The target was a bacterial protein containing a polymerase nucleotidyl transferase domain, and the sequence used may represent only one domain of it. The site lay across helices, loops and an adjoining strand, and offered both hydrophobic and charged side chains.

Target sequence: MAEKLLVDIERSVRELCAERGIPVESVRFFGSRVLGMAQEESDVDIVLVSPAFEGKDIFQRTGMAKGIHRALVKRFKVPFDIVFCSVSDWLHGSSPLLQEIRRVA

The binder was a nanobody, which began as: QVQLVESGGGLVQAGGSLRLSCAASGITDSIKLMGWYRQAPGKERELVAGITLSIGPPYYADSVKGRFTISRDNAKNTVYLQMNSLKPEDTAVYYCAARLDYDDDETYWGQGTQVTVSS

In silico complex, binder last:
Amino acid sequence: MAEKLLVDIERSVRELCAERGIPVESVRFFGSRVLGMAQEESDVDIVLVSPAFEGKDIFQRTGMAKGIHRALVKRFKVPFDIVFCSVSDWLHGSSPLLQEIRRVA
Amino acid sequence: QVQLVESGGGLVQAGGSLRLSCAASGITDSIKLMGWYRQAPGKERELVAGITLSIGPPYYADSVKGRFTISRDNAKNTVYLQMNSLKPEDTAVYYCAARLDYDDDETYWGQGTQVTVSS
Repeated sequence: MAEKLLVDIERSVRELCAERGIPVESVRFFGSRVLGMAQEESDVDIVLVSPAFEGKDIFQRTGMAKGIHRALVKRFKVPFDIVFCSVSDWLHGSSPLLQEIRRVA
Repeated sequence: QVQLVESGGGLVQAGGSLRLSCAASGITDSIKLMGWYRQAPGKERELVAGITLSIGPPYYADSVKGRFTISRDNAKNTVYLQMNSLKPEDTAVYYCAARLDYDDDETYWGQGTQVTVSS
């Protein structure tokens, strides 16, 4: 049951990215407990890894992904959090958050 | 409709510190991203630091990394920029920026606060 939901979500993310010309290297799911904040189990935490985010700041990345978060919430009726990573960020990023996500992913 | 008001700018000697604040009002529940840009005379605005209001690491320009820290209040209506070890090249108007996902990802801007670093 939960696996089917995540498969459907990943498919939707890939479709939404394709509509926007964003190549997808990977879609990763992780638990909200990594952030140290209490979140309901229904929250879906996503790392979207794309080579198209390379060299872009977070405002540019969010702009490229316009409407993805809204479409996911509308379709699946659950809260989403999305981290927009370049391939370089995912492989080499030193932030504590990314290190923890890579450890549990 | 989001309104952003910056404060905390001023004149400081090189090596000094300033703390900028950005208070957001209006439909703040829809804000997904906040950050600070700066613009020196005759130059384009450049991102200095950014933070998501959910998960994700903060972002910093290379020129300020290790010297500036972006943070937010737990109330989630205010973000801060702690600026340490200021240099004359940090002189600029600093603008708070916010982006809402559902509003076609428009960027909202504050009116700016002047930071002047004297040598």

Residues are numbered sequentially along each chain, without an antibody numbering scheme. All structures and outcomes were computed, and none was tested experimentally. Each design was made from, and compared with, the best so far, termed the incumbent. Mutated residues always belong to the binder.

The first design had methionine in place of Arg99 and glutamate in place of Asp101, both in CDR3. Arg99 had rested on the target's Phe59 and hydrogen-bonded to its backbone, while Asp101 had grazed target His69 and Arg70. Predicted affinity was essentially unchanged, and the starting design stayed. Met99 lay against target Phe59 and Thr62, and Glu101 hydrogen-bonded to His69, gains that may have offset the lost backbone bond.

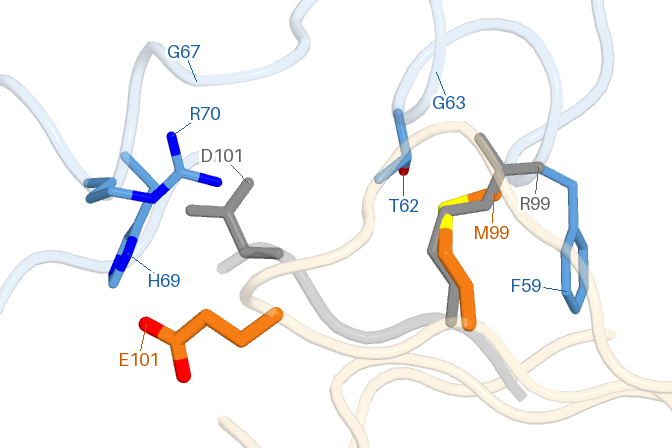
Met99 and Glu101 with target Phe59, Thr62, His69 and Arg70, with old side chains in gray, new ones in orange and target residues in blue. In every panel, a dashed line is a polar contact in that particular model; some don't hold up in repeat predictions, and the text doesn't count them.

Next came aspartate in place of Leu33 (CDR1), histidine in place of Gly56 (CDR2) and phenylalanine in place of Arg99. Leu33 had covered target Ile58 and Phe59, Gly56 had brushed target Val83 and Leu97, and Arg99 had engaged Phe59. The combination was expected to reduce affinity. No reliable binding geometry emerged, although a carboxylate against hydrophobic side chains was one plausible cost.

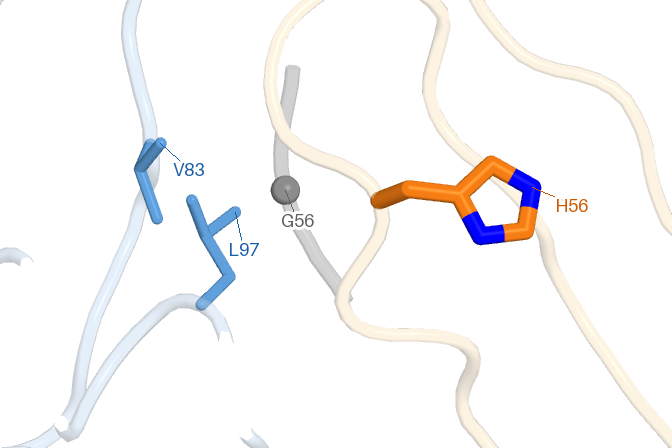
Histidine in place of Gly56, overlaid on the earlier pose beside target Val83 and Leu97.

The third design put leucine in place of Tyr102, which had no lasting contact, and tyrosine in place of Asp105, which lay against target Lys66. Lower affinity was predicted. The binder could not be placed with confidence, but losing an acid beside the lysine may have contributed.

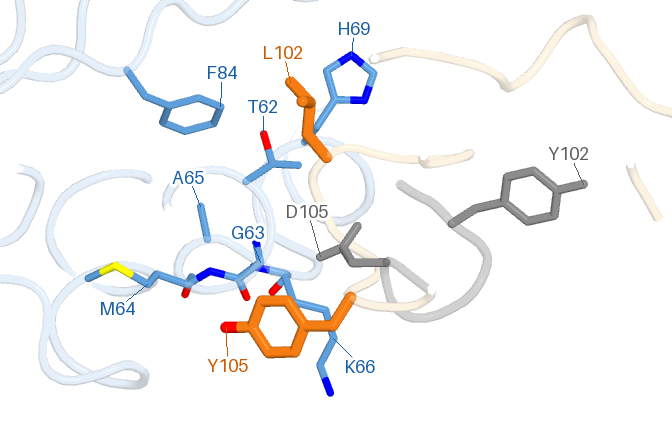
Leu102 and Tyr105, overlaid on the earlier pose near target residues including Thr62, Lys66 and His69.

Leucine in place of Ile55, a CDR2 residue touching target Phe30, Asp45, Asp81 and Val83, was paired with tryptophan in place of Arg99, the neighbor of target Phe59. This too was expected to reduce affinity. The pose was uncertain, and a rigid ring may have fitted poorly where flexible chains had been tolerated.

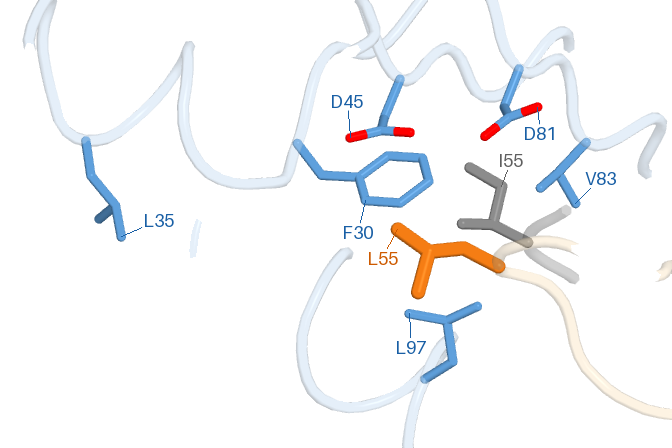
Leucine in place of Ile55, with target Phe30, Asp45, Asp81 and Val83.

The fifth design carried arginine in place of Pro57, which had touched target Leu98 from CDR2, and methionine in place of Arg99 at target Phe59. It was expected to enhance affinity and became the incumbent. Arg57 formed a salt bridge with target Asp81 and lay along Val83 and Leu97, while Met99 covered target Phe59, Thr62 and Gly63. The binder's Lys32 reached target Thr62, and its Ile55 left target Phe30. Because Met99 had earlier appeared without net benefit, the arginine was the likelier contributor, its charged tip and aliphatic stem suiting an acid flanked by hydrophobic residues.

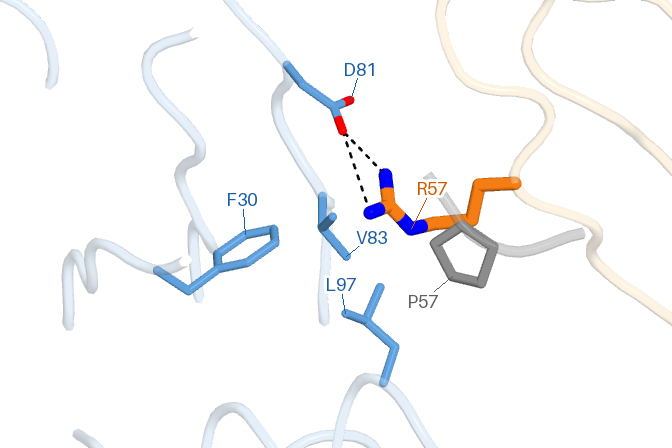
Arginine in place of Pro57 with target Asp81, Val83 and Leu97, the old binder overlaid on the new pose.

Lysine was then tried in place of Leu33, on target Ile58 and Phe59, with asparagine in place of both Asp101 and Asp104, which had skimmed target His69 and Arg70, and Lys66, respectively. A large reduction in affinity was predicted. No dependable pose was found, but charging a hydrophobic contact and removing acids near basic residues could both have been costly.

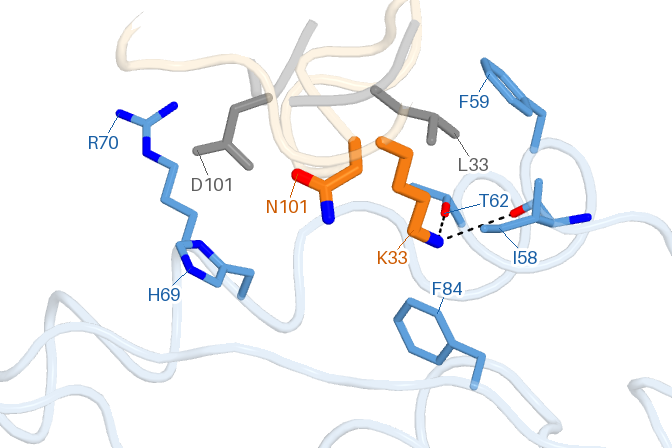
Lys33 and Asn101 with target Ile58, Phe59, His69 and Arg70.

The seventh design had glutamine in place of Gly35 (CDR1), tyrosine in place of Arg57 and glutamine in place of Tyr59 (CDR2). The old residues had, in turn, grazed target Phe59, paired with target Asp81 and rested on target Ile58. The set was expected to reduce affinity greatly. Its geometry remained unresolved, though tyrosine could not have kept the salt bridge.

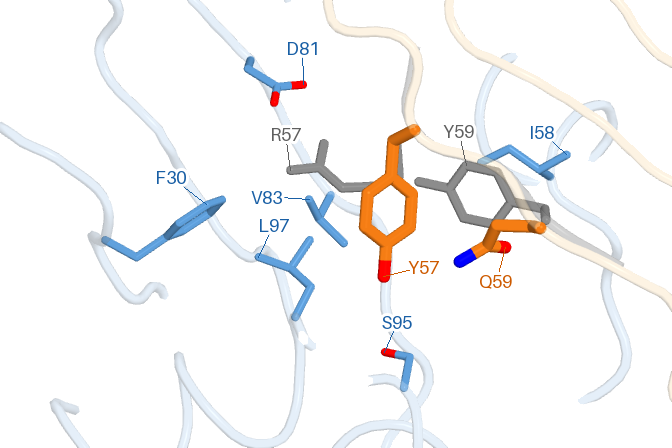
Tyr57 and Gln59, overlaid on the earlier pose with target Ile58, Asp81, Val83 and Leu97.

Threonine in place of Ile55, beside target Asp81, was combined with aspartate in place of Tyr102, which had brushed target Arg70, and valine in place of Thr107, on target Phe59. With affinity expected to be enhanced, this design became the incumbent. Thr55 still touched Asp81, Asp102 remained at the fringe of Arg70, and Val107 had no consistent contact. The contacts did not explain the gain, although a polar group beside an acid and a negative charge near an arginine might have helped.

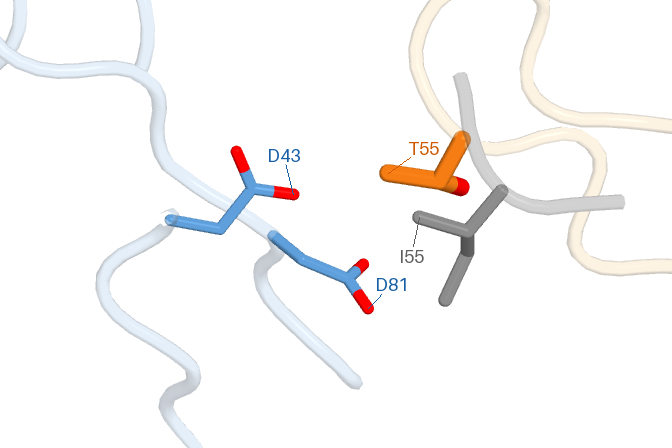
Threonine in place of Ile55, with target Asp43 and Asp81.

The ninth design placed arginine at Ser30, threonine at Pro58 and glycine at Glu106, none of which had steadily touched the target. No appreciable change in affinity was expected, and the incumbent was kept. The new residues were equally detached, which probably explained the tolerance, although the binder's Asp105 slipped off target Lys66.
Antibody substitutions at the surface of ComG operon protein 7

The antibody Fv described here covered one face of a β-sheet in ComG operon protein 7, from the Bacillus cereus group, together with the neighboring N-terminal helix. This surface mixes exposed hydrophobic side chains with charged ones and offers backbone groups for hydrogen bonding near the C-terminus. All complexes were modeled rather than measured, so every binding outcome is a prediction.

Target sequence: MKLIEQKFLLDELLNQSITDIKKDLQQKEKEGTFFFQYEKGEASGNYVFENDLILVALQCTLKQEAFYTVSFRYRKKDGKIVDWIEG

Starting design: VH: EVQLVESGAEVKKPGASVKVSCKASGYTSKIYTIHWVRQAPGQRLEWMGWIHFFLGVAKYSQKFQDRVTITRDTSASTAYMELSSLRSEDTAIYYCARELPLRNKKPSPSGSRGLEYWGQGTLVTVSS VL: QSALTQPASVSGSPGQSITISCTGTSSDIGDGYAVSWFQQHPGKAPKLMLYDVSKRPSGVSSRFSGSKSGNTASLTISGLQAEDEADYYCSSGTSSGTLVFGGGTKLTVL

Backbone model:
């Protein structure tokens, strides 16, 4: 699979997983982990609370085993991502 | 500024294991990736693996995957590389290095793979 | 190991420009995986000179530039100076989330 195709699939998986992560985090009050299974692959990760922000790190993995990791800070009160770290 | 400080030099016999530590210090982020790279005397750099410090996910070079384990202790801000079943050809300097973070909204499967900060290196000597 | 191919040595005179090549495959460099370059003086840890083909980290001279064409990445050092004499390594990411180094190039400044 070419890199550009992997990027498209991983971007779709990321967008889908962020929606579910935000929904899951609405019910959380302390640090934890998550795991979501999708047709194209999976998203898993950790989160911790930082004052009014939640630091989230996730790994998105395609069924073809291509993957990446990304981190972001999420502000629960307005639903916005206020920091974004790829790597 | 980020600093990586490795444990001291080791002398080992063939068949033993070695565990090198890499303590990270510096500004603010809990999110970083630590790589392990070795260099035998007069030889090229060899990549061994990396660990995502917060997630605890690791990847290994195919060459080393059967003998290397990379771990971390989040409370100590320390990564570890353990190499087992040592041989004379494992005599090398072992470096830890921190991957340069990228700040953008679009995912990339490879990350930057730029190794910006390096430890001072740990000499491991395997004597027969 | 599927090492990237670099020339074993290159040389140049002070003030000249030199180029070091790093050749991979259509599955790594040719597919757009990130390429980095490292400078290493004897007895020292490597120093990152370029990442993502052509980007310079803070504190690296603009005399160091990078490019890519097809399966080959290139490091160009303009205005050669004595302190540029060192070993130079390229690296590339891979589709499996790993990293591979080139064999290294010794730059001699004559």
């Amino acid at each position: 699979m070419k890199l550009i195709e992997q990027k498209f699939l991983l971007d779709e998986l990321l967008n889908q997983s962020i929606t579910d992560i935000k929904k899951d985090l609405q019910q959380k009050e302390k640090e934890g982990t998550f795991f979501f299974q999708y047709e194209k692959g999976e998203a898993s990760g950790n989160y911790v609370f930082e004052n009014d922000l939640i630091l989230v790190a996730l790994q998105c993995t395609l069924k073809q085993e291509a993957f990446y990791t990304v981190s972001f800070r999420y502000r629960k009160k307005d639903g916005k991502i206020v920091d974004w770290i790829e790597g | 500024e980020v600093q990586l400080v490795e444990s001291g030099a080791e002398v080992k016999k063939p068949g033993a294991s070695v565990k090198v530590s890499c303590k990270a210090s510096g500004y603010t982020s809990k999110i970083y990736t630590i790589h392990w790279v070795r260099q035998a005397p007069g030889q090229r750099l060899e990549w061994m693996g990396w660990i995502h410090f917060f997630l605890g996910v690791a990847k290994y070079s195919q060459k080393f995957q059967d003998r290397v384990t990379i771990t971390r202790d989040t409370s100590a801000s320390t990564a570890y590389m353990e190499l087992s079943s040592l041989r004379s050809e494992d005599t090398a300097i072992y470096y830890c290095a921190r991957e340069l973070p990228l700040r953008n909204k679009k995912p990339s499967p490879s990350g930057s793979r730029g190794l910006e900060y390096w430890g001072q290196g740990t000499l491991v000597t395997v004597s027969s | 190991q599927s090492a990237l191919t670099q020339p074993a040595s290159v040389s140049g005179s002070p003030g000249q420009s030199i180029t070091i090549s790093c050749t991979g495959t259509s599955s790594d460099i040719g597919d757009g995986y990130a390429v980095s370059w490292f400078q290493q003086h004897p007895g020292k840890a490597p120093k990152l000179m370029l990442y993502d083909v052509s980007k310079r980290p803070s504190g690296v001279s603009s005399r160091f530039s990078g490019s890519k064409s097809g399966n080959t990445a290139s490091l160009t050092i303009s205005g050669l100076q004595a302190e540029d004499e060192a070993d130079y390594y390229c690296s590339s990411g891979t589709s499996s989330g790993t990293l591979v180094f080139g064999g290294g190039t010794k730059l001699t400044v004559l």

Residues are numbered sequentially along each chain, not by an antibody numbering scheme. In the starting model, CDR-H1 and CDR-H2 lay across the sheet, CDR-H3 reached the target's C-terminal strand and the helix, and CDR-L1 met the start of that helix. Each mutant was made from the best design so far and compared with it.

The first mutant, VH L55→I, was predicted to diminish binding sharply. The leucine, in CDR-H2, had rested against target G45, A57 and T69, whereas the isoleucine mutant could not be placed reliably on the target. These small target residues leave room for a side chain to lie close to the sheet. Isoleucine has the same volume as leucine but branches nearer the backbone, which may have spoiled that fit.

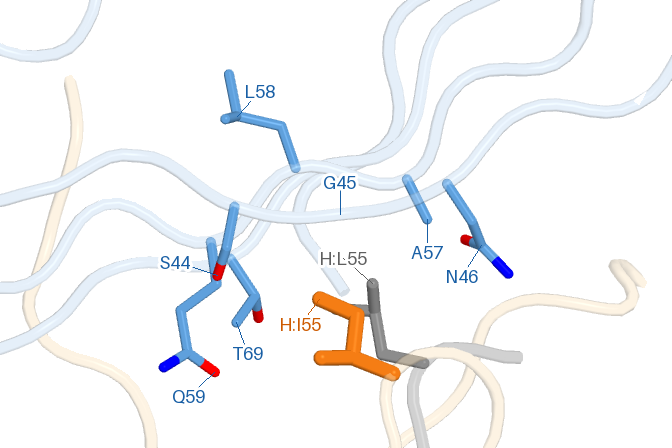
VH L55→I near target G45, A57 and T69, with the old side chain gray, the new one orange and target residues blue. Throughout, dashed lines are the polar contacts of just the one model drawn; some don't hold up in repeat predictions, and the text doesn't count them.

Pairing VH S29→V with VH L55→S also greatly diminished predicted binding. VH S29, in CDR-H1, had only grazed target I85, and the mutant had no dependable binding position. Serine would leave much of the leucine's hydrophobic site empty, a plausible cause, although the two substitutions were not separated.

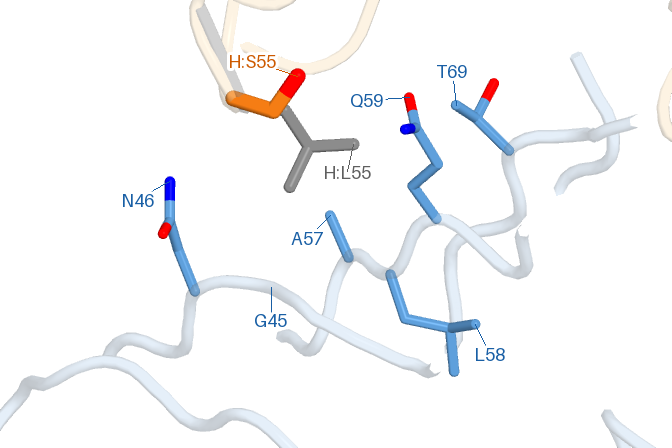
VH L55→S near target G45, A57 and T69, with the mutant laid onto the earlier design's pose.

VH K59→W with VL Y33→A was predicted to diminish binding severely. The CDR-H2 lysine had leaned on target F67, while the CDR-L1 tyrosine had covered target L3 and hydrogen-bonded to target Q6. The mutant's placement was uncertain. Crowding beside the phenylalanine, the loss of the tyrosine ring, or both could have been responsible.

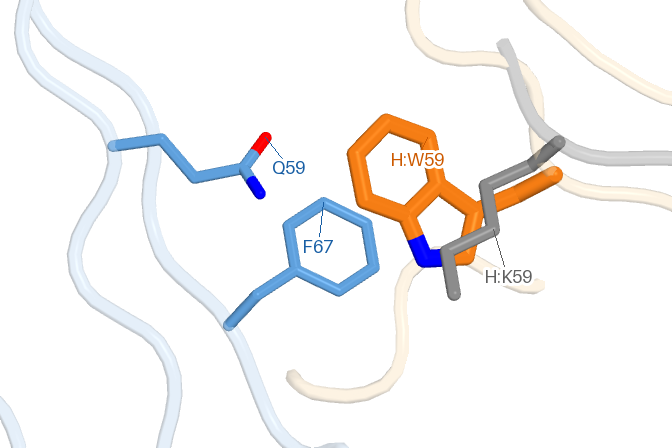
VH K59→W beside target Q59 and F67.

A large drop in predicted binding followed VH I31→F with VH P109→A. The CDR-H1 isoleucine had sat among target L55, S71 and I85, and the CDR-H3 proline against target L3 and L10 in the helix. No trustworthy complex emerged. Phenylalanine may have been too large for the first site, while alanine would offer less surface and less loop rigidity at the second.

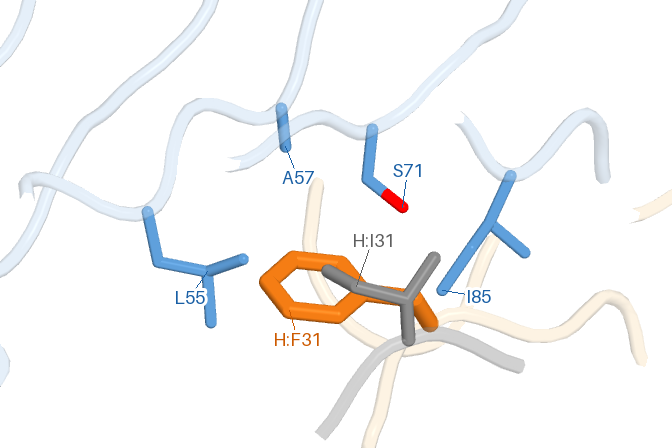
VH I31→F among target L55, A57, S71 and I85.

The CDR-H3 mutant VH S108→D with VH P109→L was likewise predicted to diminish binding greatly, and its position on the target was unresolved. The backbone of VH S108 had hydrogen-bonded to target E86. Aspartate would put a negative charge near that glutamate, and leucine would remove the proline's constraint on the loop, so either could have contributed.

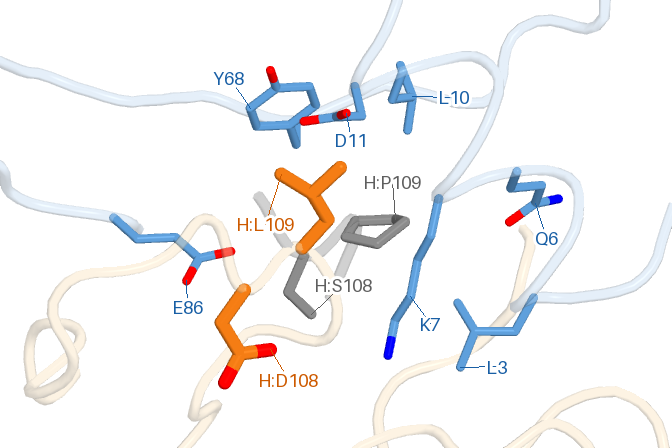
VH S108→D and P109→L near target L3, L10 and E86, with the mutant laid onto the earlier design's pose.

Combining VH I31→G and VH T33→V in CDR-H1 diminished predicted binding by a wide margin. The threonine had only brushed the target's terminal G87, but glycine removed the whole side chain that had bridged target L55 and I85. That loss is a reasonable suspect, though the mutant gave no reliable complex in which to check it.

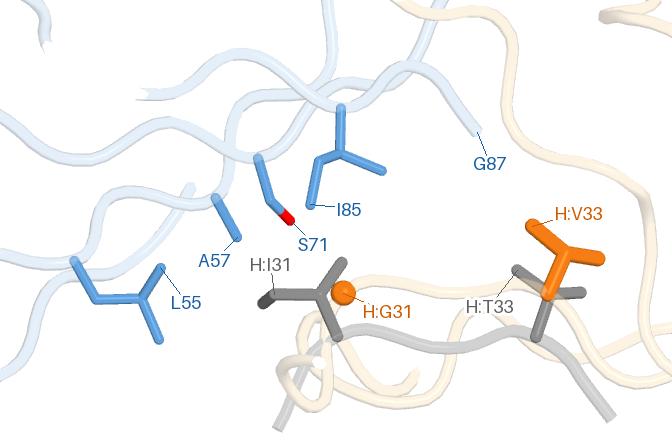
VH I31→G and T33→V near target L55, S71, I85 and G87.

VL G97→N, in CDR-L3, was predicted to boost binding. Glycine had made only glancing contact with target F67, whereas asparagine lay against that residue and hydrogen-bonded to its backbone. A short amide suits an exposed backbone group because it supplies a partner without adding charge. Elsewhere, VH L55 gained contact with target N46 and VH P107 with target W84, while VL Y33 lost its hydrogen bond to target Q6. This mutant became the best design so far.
☆ ☆ ☆
• TASK PROMPT:
Copy needed, without pictures: the lines of the listing above from the line containing "Leucine in place of Ile55, a" up to and including the line containing "Arginine in place of Pro57 with", set down exactly.

• YOUR RESPONSE:
Leucine in place of Ile55, a CDR2 residue touching target Phe30, Asp45, Asp81 and Val83, was paired with tryptophan in place of Arg99, the neighbor of target Phe59. This too was expected to reduce affinity. The pose was uncertain, and a rigid ring may have fitted poorly where flexible chains had been tolerated.

Leucine in place of Ile55, with target Phe30, Asp45, Asp81 and Val83.

The fifth design carried arginine in place of Pro57, which had touched target Leu98 from CDR2, and methionine in place of Arg99 at target Phe59. It was expected to enhance affinity and became the incumbent. Arg57 formed a salt bridge with target Asp81 and lay along Val83 and Leu97, while Met99 covered target Phe59, Thr62 and Gly63. The binder's Lys32 reached target Thr62, and its Ile55 left target Phe30. Because Met99 had earlier appeared without net benefit, the arginine was the likelier contributor, its charged tip and aliphatic stem suiting an acid flanked by hydrophobic residues.

Arginine in place of Pro57 with target Asp81, Val83 and Leu97, the old binder overlaid on the new pose.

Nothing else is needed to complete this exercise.